- WORK INSTRUCTION -
Every entry below should be transcribed exactly; pictures stay out of the copy.

- THE DATA -

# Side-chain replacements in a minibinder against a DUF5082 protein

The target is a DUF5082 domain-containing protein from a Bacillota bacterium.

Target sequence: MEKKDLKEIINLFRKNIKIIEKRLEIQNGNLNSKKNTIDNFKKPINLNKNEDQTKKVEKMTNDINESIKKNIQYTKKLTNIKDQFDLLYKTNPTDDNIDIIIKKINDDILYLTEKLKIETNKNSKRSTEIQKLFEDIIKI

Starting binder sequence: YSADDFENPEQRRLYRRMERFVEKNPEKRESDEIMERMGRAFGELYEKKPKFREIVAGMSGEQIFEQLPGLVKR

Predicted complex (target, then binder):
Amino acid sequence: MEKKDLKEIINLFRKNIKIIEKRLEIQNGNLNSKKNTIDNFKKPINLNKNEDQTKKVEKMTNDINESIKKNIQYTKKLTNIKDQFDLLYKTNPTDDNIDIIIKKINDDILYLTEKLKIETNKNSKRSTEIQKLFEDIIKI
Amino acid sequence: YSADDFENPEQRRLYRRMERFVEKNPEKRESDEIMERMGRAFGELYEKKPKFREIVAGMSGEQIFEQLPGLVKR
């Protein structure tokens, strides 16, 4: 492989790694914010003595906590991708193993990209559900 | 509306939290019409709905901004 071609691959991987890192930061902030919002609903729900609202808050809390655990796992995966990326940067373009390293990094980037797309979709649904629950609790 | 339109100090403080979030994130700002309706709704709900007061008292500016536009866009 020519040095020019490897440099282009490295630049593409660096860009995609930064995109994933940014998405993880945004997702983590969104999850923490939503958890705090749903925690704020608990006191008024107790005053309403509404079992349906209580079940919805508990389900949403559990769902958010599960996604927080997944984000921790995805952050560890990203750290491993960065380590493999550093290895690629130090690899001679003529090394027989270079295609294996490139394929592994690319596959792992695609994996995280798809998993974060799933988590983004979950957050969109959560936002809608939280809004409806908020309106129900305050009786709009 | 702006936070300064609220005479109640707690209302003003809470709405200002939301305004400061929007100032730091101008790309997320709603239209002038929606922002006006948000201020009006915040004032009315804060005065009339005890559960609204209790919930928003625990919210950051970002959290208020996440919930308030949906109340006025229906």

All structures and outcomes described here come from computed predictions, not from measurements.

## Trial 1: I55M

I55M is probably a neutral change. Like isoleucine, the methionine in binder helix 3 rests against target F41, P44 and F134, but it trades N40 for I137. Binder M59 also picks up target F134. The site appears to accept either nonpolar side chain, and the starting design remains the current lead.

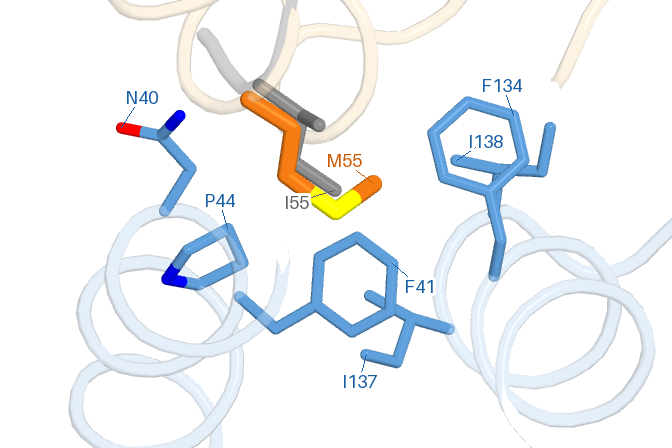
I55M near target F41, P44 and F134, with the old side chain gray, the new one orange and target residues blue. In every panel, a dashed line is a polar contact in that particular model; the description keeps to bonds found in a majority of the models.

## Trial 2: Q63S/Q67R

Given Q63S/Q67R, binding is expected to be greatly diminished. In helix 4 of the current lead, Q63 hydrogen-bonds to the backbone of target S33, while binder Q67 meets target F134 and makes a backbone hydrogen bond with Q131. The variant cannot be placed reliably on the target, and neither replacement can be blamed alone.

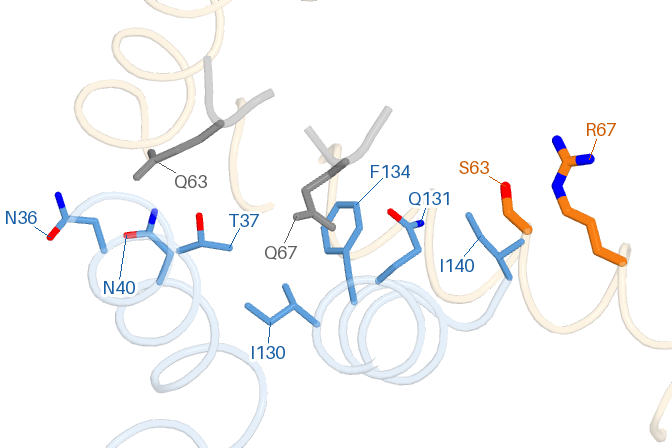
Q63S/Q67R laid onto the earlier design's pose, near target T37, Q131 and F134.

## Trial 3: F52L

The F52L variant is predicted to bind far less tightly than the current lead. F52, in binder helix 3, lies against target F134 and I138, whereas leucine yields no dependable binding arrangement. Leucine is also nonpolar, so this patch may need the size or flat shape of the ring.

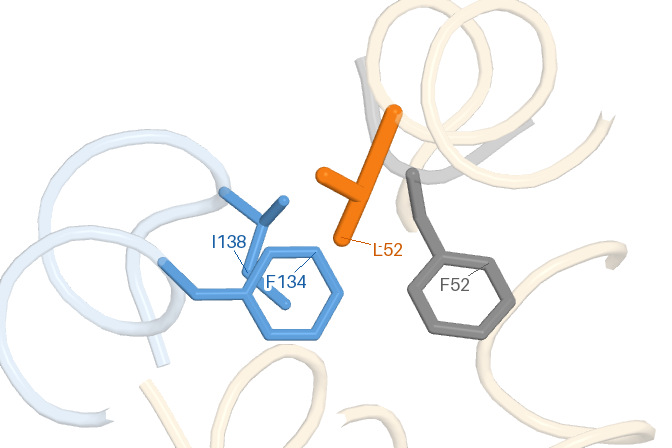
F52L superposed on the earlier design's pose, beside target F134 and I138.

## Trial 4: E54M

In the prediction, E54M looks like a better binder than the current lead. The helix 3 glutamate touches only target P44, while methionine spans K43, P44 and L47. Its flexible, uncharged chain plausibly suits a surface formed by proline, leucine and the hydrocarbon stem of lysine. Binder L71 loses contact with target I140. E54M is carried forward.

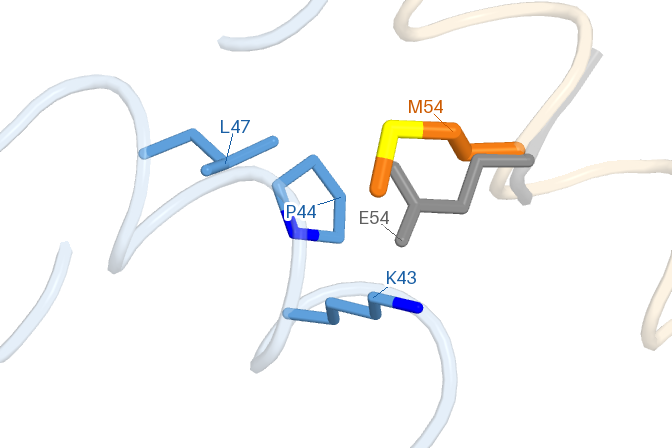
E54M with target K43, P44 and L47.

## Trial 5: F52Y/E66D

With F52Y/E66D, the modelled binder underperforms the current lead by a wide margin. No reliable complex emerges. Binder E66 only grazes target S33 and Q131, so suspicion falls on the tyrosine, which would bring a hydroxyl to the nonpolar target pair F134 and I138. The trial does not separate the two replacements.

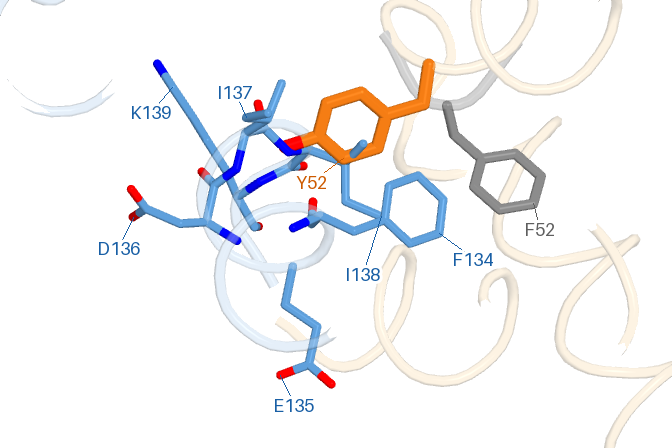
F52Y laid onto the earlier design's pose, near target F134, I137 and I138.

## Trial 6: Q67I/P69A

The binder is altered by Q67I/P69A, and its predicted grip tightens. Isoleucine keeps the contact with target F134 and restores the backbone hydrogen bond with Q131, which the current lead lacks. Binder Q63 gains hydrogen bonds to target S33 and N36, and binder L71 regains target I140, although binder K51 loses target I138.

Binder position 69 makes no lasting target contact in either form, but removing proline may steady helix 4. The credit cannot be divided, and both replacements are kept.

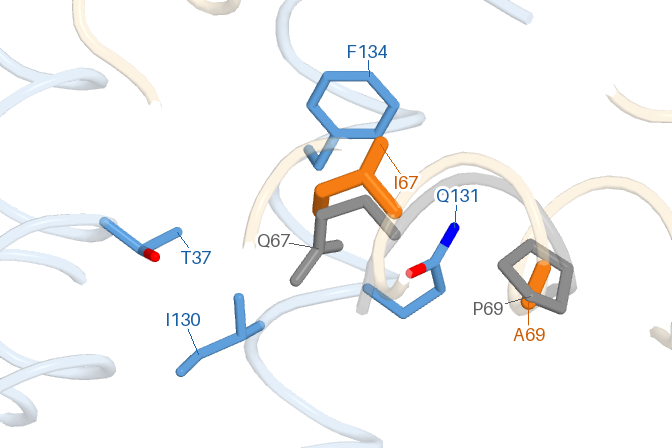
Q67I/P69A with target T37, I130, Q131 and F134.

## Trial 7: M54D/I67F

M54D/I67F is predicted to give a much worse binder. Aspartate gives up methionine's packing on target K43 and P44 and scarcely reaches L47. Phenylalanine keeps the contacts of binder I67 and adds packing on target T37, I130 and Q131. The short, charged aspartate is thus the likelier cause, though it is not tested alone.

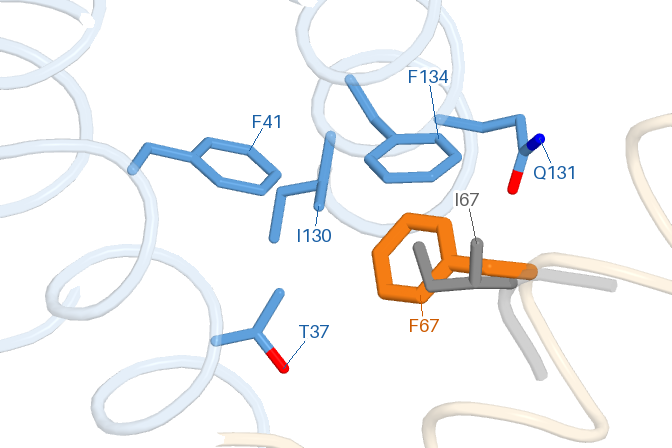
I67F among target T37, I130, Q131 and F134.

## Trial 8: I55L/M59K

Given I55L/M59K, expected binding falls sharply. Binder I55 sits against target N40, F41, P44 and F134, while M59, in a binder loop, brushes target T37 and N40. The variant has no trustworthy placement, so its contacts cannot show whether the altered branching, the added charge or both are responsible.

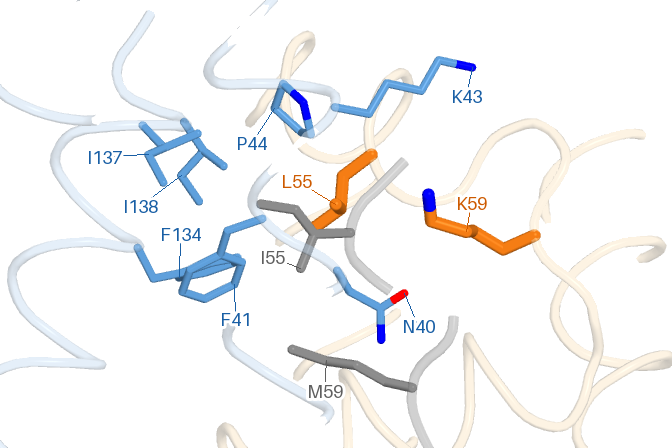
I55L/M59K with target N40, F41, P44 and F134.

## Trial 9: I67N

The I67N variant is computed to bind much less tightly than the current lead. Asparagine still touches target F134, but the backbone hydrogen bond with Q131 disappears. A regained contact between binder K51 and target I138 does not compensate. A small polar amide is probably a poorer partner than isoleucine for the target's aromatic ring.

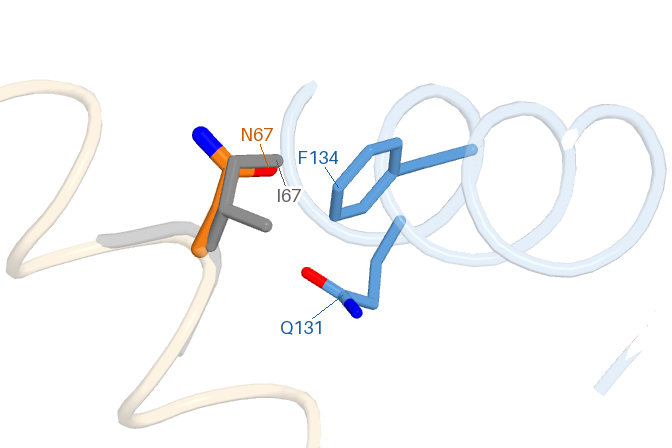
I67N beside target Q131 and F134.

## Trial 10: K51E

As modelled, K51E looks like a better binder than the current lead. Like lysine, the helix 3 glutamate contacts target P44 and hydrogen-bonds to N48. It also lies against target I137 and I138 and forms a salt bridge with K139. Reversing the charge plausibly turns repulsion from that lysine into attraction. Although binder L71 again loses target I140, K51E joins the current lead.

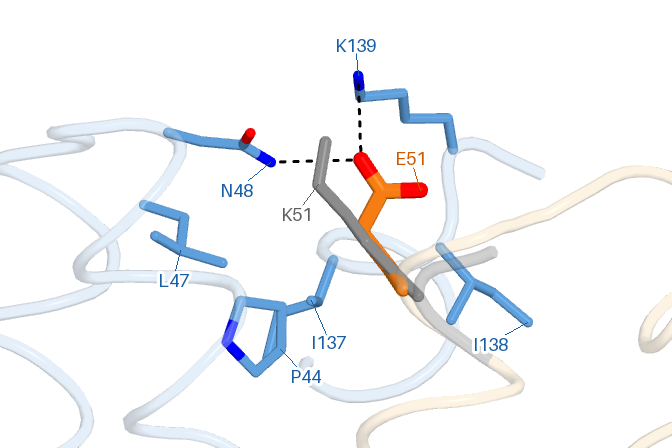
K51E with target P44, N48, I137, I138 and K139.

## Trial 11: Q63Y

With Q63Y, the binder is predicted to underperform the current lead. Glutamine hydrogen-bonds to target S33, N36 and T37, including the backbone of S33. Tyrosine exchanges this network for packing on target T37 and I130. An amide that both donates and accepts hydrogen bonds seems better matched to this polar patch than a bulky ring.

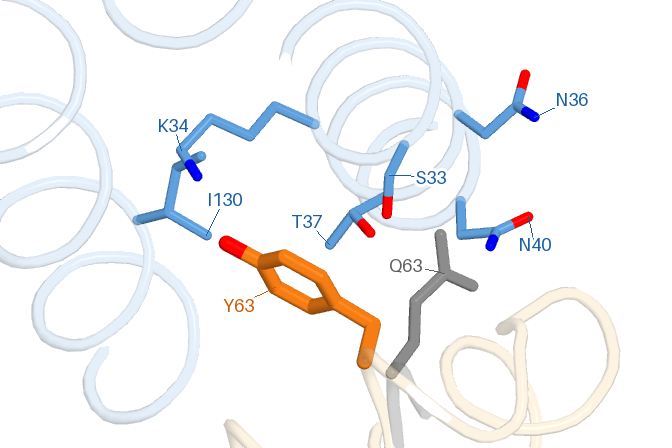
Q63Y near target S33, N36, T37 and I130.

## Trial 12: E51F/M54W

- TASK RESULT -
# Side-chain replacements in a minibinder against a DUF5082 protein

The target is a DUF5082 domain-containing protein from a Bacillota bacterium.

Target sequence: MEKKDLKEIINLFRKNIKIIEKRLEIQNGNLNSKKNTIDNFKKPINLNKNEDQTKKVEKMTNDINESIKKNIQYTKKLTNIKDQFDLLYKTNPTDDNIDIIIKKINDDILYLTEKLKIETNKNSKRSTEIQKLFEDIIKI

Starting binder sequence: YSADDFENPEQRRLYRRMERFVEKNPEKRESDEIMERMGRAFGELYEKKPKFREIVAGMSGEQIFEQLPGLVKR

Predicted complex (target, then binder):
Amino acid sequence: MEKKDLKEIINLFRKNIKIIEKRLEIQNGNLNSKKNTIDNFKKPINLNKNEDQTKKVEKMTNDINESIKKNIQYTKKLTNIKDQFDLLYKTNPTDDNIDIIIKKINDDILYLTEKLKIETNKNSKRSTEIQKLFEDIIKI
Amino acid sequence: YSADDFENPEQRRLYRRMERFVEKNPEKRESDEIMERMGRAFGELYEKKPKFREIVAGMSGEQIFEQLPGLVKR
């Protein structure tokens, strides 16, 4: 492989790694914010003595906590991708193993990209559900 | 509306939290019409709905901004 071609691959991987890192930061902030919002609903729900609202808050809390655990796992995966990326940067373009390293990094980037797309979709649904629950609790 | 339109100090403080979030994130700002309706709704709900007061008292500016536009866009 020519040095020019490897440099282009490295630049593409660096860009995609930064995109994933940014998405993880945004997702983590969104999850923490939503958890705090749903925690704020608990006191008024107790005053309403509404079992349906209580079940919805508990389900949403559990769902958010599960996604927080997944984000921790995805952050560890990203750290491993960065380590493999550093290895690629130090690899001679003529090394027989270079295609294996490139394929592994690319596959792992695609994996995280798809998993974060799933988590983004979950957050969109959560936002809608939280809004409806908020309106129900305050009786709009 | 702006936070300064609220005479109640707690209302003003809470709405200002939301305004400061929007100032730091101008790309997320709603239209002038929606922002006006948000201020009006915040004032009315804060005065009339005890559960609204209790919930928003625990919210950051970002959290208020996440919930308030949906109340006025229906």

All structures and outcomes described here come from computed predictions, not from measurements.

## Trial 1: I55M

I55M is probably a neutral change. Like isoleucine, the methionine in binder helix 3 rests against target F41, P44 and F134, but it trades N40 for I137. Binder M59 also picks up target F134. The site appears to accept either nonpolar side chain, and the starting design remains the current lead.

I55M near target F41, P44 and F134, with the old side chain gray, the new one orange and target residues blue. In every panel, a dashed line is a polar contact in that particular model; the description keeps to bonds found in a majority of the models.

## Trial 2: Q63S/Q67R

Given Q63S/Q67R, binding is expected to be greatly diminished. In helix 4 of the current lead, Q63 hydrogen-bonds to the backbone of target S33, while binder Q67 meets target F134 and makes a backbone hydrogen bond with Q131. The variant cannot be placed reliably on the target, and neither replacement can be blamed alone.

Q63S/Q67R laid onto the earlier design's pose, near target T37, Q131 and F134.

## Trial 3: F52L

The F52L variant is predicted to bind far less tightly than the current lead. F52, in binder helix 3, lies against target F134 and I138, whereas leucine yields no dependable binding arrangement. Leucine is also nonpolar, so this patch may need the size or flat shape of the ring.

F52L superposed on the earlier design's pose, beside target F134 and I138.

## Trial 4: E54M

In the prediction, E54M looks like a better binder than the current lead. The helix 3 glutamate touches only target P44, while methionine spans K43, P44 and L47. Its flexible, uncharged chain plausibly suits a surface formed by proline, leucine and the hydrocarbon stem of lysine. Binder L71 loses contact with target I140. E54M is carried forward.

E54M with target K43, P44 and L47.

## Trial 5: F52Y/E66D

With F52Y/E66D, the modelled binder underperforms the current lead by a wide margin. No reliable complex emerges. Binder E66 only grazes target S33 and Q131, so suspicion falls on the tyrosine, which would bring a hydroxyl to the nonpolar target pair F134 and I138. The trial does not separate the two replacements.

F52Y laid onto the earlier design's pose, near target F134, I137 and I138.

## Trial 6: Q67I/P69A

The binder is altered by Q67I/P69A, and its predicted grip tightens. Isoleucine keeps the contact with target F134 and restores the backbone hydrogen bond with Q131, which the current lead lacks. Binder Q63 gains hydrogen bonds to target S33 and N36, and binder L71 regains target I140, although binder K51 loses target I138.

Binder position 69 makes no lasting target contact in either form, but removing proline may steady helix 4. The credit cannot be divided, and both replacements are kept.

Q67I/P69A with target T37, I130, Q131 and F134.

## Trial 7: M54D/I67F

M54D/I67F is predicted to give a much worse binder. Aspartate gives up methionine's packing on target K43 and P44 and scarcely reaches L47. Phenylalanine keeps the contacts of binder I67 and adds packing on target T37, I130 and Q131. The short, charged aspartate is thus the likelier cause, though it is not tested alone.

I67F among target T37, I130, Q131 and F134.

## Trial 8: I55L/M59K

Given I55L/M59K, expected binding falls sharply. Binder I55 sits against target N40, F41, P44 and F134, while M59, in a binder loop, brushes target T37 and N40. The variant has no trustworthy placement, so its contacts cannot show whether the altered branching, the added charge or both are responsible.

I55L/M59K with target N40, F41, P44 and F134.

## Trial 9: I67N

The I67N variant is computed to bind much less tightly than the current lead. Asparagine still touches target F134, but the backbone hydrogen bond with Q131 disappears. A regained contact between binder K51 and target I138 does not compensate. A small polar amide is probably a poorer partner than isoleucine for the target's aromatic ring.

I67N beside target Q131 and F134.

## Trial 10: K51E

As modelled, K51E looks like a better binder than the current lead. Like lysine, the helix 3 glutamate contacts target P44 and hydrogen-bonds to N48. It also lies against target I137 and I138 and forms a salt bridge with K139. Reversing the charge plausibly turns repulsion from that lysine into attraction. Although binder L71 again loses target I140, K51E joins the current lead.

K51E with target P44, N48, I137, I138 and K139.

## Trial 11: Q63Y

With Q63Y, the binder is predicted to underperform the current lead. Glutamine hydrogen-bonds to target S33, N36 and T37, including the backbone of S33. Tyrosine exchanges this network for packing on target T37 and I130. An amide that both donates and accepts hydrogen bonds seems better matched to this polar patch than a bulky ring.

Q63Y near target S33, N36, T37 and I130.

## Trial 12: E51F/M54W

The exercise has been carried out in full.